● **LISTED ENTRIES**
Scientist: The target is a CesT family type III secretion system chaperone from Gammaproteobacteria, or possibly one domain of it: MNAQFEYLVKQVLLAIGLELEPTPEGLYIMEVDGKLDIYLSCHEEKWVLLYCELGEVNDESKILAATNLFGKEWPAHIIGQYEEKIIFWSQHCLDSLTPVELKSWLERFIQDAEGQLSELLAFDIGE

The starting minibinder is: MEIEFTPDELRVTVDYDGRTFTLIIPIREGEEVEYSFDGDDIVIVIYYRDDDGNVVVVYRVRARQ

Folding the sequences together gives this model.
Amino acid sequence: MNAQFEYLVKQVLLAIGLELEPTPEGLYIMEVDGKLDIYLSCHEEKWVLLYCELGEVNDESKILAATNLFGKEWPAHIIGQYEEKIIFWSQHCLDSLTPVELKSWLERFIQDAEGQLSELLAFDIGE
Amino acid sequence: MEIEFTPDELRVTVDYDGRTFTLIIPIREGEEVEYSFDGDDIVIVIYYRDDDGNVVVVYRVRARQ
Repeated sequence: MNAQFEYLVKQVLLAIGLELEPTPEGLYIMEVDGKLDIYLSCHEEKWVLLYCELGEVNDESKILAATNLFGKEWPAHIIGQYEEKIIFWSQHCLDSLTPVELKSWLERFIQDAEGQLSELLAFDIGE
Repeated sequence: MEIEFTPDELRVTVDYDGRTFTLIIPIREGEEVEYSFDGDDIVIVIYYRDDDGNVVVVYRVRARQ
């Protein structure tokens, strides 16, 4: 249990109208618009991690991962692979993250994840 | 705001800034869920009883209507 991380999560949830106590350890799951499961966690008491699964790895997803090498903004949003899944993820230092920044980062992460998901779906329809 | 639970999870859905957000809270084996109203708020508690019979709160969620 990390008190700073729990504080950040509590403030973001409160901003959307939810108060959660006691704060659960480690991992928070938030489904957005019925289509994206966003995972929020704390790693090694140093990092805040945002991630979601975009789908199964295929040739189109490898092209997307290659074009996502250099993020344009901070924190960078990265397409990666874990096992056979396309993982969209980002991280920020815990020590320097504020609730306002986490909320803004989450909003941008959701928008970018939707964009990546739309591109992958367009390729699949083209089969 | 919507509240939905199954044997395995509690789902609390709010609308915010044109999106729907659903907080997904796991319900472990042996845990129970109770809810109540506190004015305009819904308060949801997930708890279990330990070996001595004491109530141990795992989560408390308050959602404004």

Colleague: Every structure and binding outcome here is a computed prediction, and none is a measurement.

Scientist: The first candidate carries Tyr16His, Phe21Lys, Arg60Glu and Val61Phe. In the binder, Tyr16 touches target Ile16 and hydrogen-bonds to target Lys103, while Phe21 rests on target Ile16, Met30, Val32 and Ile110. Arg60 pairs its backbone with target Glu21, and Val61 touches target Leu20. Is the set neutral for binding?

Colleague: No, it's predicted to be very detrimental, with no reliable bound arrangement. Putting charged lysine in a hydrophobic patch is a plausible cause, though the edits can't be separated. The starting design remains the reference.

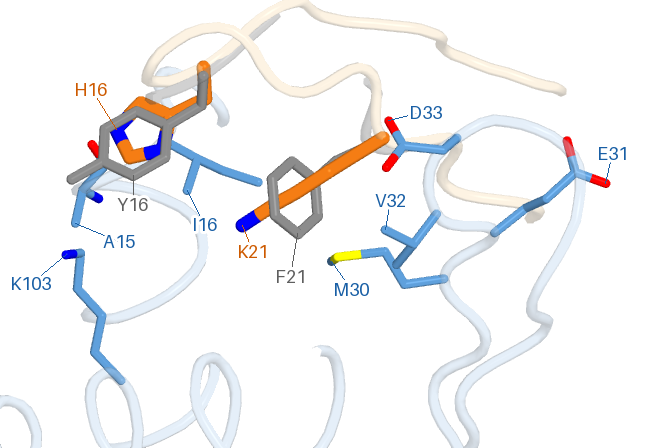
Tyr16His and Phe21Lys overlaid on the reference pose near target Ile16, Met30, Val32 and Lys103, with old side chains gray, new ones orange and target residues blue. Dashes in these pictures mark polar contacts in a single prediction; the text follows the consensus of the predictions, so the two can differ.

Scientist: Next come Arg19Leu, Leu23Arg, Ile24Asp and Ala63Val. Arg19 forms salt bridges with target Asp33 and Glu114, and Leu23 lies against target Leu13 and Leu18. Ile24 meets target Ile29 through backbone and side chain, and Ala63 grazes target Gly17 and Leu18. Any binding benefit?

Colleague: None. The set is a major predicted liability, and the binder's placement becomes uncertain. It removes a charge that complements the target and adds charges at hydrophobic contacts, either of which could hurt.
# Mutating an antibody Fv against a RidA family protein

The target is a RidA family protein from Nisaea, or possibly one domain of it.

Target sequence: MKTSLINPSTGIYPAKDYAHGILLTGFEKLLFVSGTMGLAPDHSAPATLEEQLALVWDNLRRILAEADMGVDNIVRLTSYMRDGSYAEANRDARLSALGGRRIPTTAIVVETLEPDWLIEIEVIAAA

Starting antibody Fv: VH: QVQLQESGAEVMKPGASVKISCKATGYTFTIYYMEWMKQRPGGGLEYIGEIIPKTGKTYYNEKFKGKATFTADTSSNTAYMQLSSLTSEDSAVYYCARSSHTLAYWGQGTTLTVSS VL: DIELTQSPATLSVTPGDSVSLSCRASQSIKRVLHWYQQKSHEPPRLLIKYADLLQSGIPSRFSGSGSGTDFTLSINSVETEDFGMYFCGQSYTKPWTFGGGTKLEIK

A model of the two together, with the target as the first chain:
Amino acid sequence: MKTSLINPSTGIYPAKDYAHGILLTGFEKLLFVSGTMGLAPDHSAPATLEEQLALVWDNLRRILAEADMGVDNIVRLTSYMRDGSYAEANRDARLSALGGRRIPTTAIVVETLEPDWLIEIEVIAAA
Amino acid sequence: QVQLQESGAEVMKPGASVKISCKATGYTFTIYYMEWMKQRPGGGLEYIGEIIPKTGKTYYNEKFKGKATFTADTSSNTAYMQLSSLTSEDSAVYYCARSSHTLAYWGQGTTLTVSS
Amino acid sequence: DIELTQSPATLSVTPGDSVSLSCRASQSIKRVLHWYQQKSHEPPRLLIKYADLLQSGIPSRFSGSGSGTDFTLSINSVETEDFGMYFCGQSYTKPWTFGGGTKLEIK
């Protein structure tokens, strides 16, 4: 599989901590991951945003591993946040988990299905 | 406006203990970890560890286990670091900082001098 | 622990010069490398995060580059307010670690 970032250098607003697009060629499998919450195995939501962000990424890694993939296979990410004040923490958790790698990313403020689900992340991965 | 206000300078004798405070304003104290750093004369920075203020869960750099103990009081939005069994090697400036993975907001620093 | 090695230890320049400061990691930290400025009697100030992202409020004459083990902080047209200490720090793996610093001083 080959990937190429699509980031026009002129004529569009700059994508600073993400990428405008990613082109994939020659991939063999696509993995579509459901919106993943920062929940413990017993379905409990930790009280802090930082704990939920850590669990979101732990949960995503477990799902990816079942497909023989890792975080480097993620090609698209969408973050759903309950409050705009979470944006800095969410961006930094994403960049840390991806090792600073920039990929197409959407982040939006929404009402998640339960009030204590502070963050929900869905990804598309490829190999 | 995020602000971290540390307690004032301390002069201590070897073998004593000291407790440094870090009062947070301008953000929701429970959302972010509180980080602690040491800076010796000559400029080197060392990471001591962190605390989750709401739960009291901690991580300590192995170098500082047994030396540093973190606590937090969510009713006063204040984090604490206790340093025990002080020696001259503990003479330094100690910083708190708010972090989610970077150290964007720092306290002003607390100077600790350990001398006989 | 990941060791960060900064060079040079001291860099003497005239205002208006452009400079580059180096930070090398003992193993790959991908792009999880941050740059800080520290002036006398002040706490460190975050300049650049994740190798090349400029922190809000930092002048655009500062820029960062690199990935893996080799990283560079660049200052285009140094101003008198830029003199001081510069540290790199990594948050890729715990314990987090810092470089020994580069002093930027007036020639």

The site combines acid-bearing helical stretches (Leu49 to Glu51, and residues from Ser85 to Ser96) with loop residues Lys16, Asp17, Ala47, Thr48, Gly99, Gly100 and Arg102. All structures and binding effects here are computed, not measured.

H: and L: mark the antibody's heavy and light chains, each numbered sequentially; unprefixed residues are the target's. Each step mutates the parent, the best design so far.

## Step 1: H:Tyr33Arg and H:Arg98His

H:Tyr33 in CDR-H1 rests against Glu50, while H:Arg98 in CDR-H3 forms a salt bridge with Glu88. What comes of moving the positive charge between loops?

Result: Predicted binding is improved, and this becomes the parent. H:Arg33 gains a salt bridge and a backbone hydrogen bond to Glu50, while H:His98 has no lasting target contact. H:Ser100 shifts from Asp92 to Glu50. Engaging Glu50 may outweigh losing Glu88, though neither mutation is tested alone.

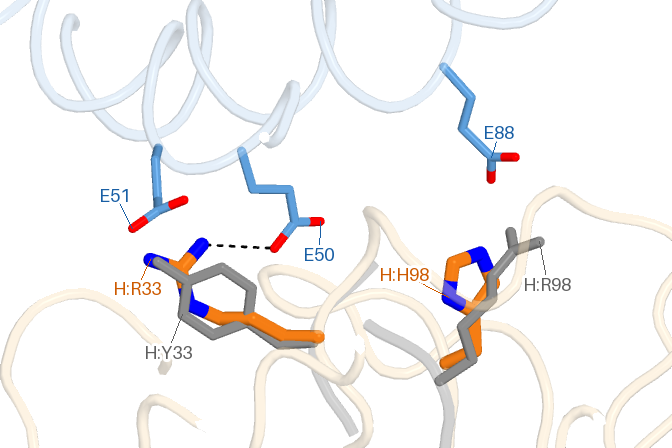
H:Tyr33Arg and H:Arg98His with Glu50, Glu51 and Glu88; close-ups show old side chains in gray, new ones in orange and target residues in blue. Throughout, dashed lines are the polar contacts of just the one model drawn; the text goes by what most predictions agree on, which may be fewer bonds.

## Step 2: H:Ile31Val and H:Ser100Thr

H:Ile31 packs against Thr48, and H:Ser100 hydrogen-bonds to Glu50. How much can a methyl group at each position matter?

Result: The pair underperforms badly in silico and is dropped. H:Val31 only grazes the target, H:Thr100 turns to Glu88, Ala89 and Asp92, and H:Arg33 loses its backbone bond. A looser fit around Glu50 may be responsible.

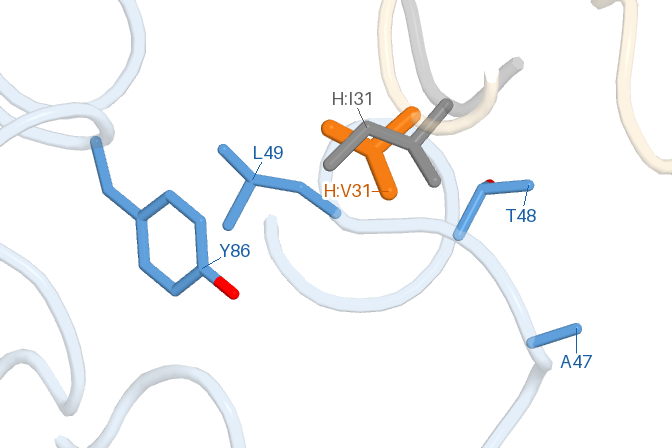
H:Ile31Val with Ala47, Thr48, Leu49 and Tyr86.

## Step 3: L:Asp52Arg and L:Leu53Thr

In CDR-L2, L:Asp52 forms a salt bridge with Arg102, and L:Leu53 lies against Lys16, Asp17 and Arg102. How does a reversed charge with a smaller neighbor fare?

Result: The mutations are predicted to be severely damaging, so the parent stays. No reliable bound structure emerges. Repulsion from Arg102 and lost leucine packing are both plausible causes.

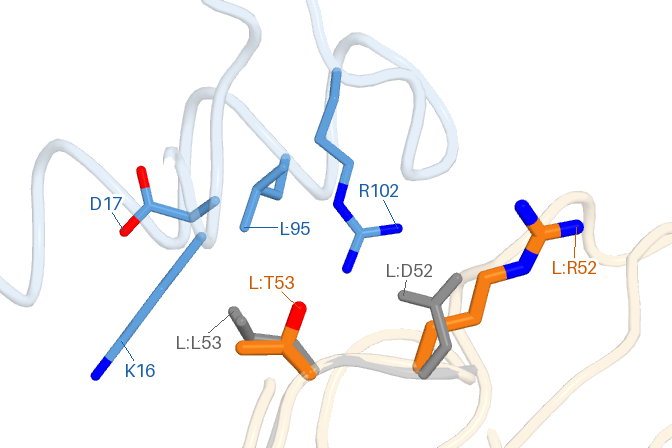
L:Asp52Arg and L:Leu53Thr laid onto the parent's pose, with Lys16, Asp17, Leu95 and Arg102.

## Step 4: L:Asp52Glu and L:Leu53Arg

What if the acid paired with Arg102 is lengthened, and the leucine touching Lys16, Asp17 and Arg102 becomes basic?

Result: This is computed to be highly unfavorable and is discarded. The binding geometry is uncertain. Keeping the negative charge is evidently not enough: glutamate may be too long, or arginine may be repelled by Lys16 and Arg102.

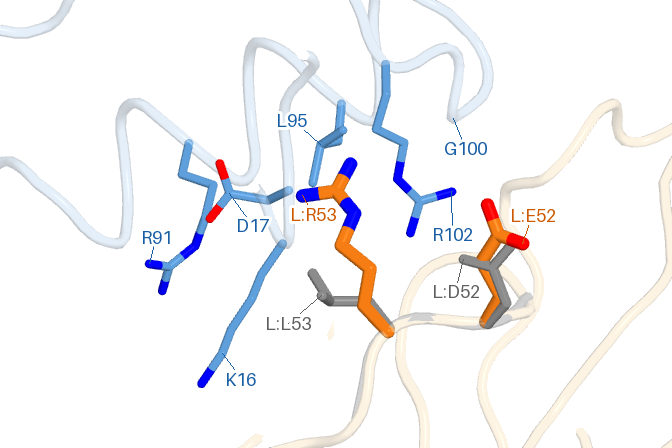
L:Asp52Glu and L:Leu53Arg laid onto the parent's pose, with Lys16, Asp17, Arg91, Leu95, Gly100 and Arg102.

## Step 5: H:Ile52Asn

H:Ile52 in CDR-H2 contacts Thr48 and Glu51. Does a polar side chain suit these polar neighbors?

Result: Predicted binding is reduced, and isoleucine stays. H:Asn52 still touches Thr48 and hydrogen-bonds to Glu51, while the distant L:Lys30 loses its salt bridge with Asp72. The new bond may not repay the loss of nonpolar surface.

● **WHAT TO DO**
Look above for the line with "Result: The mutations" and the line with "What if the", then copy them and all lines in between exactly as written, and only those, without any pictures.

● **REPLY**
Result: The mutations are predicted to be severely damaging, so the parent stays. No reliable bound structure emerges. Repulsion from Arg102 and lost leucine packing are both plausible causes.

L:Asp52Arg and L:Leu53Thr laid onto the parent's pose, with Lys16, Asp17, Leu95 and Arg102.

## Step 4: L:Asp52Glu and L:Leu53Arg

What if the acid paired with Arg102 is lengthened, and the leucine touching Lys16, Asp17 and Arg102 becomes basic?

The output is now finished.